How Sustainable Is AI?

How sustainable is AI and what impacts does it have?

Artificial intelligence (AI) is one of the most powerful technologies of our time. From language translation and self-driving cars to climate modelling and medical diagnostics, its reach is transformative. But while AI may revolutionise how we live and work, it also raises a critical question: How sustainable is AI?

In this article, we explore the hidden environmental costs of AI, focusing on its energy consumption, carbon footprint, and how it can become a force for sustainability — or harm.


The Energy Behind the Magic

AI systems, particularly those that involve machine learning and deep learning, require immense amounts of computing power. These models are trained using specialised hardware, such as GPUs and TPUs, which consume large amounts of electricity.

One of the most infamous examples: training GPT-3, the language model behind ChatGPT, is estimated to have required the equivalent of several hundred megawatt-hours of energy — enough to power dozens of homes for a year.

Now consider that these models are being:

  • Retrained regularly
  • Fine-tuned for different tasks
  • Deployed globally by thousands of companies

Suddenly, the carbon footprint of AI becomes a serious concern.


Where Does AI Live? Data Centres

AI workloads are run in massive data centres, which house thousands of servers operating 24/7. These data centres:

  • Require constant cooling to prevent overheating
  • Consume vast energy resources
  • Often rely on non-renewable electricity sources

According to the International Energy Agency, data centres now account for about 1-1.5% of global electricity demand, and this figure is climbing fast.

⚡️ Quick Fact: A single data centre can consume as much energy as a small town.


Cloud vs On-Premises: Does It Matter?

Big cloud providers like Google Cloud, Microsoft Azure, and Amazon Web Services (AWS) claim to use more renewable energy than traditional on-site solutions. Some operate with carbon offsets, or invest in wind and solar farms.

But even with these efforts, AI’s energy footprint remains significant — particularly for training large-scale models, which require days or weeks of uninterrupted power.

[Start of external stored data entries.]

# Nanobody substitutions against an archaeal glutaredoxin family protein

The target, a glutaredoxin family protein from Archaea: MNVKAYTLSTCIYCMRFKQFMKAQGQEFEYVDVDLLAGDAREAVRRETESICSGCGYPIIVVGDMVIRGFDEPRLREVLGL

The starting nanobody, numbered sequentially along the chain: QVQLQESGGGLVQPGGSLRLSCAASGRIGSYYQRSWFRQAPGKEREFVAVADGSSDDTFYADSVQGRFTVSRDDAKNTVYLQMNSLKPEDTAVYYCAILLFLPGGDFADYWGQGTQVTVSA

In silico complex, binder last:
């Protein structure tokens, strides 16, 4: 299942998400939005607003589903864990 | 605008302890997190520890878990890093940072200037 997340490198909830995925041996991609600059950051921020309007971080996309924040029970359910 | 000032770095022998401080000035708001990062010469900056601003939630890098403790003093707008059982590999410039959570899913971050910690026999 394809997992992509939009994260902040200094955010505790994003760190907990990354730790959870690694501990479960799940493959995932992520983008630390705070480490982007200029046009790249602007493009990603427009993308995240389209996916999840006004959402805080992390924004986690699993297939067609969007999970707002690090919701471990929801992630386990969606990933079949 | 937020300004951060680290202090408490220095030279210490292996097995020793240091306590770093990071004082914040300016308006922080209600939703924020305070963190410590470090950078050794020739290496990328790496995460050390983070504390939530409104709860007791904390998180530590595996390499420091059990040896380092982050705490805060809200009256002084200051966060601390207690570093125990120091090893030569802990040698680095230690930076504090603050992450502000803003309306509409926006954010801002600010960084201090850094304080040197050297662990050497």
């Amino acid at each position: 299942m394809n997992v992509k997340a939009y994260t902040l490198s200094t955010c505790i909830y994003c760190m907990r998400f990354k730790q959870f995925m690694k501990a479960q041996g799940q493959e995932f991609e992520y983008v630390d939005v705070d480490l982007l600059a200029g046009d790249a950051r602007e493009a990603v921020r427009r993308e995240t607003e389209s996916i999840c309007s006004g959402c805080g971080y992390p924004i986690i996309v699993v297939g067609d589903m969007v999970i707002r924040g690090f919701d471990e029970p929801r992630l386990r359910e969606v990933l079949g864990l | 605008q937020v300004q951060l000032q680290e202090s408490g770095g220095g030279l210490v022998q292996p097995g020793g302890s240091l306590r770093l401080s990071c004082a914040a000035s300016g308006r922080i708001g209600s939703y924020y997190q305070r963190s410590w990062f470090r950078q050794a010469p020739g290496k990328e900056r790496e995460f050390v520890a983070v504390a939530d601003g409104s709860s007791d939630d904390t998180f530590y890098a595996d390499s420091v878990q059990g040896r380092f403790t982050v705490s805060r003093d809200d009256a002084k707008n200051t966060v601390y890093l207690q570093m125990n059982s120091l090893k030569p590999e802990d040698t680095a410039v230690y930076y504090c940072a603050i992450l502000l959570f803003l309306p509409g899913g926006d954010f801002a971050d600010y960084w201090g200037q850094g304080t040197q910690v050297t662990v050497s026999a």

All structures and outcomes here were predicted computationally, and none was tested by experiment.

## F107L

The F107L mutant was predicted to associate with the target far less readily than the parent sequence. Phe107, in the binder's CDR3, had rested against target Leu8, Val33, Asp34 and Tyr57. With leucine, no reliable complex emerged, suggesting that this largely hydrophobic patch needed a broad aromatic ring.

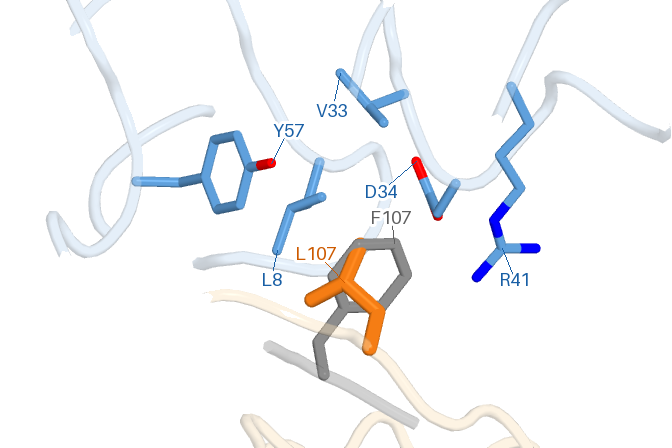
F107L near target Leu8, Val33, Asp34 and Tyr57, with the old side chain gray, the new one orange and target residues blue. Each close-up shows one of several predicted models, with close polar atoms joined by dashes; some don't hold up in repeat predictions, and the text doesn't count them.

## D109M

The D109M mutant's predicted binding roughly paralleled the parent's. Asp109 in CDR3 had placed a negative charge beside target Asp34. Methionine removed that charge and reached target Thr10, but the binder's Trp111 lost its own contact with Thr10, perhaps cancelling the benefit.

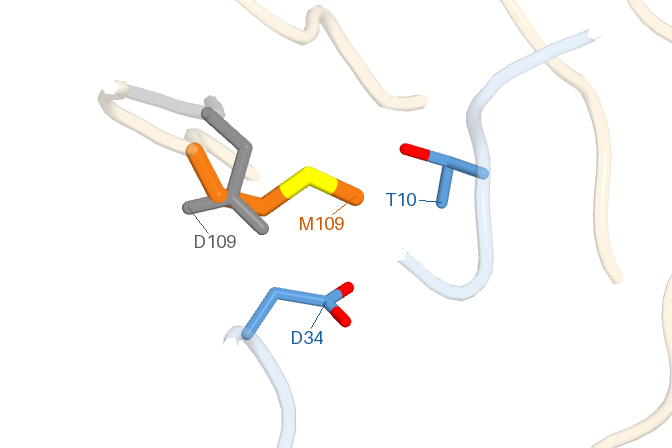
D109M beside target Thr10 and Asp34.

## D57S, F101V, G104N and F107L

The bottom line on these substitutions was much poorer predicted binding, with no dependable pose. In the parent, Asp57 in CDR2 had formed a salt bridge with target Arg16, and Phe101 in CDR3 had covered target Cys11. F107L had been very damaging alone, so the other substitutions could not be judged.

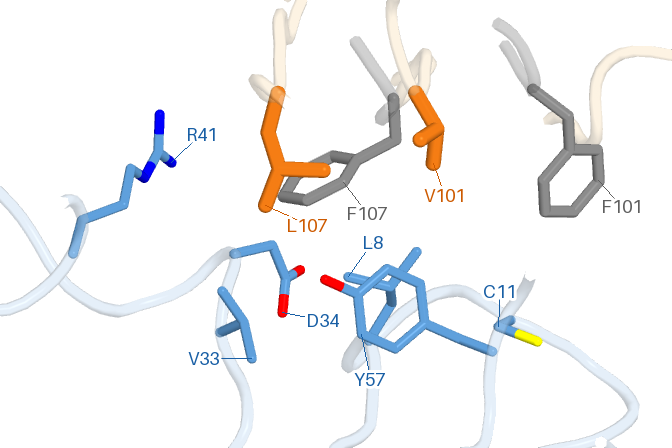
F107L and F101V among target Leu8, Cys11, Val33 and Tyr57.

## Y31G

how sustainable is AI? the chips that it uses are produced at a significant environmental cost

The Hidden Cost: E-Waste and Rare Materials

AI’s hardware requirements depend on:

  • Graphics processing units (GPUs)
  • Custom AI chips
  • Cooling and networking infrastructure

These technologies rely on rare earth elements like cobalt, lithium, and neodymium — the extraction and refinement of which can be:

  • Environmentally destructive
  • Energy-intensive
  • Ethically questionable (e.g., child labour in mining)

Upgrading hardware for better AI performance can also generate high volumes of electronic waste, much of which is not recycled properly.


AI for Sustainability: A Double-Edged Sword?

While AI contributes to environmental degradation, it also offers powerful tools for fighting climate change:

✅ Positive Applications:

  • Smart grids that reduce energy waste
  • Optimised logistics to lower emissions in transport
  • Precision agriculture that reduces water and pesticide use
  • Climate modelling to improve predictions and disaster response

If used responsibly, AI could help reduce emissions across nearly every sector.

❌ But There’s a Catch:

For AI to help the planet, it must be:

  • Designed with efficiency in mind
  • Run on renewable power
  • Used to solve real-world sustainability challenges

Otherwise, it becomes just another layer of complexity with no clear benefit to the climate.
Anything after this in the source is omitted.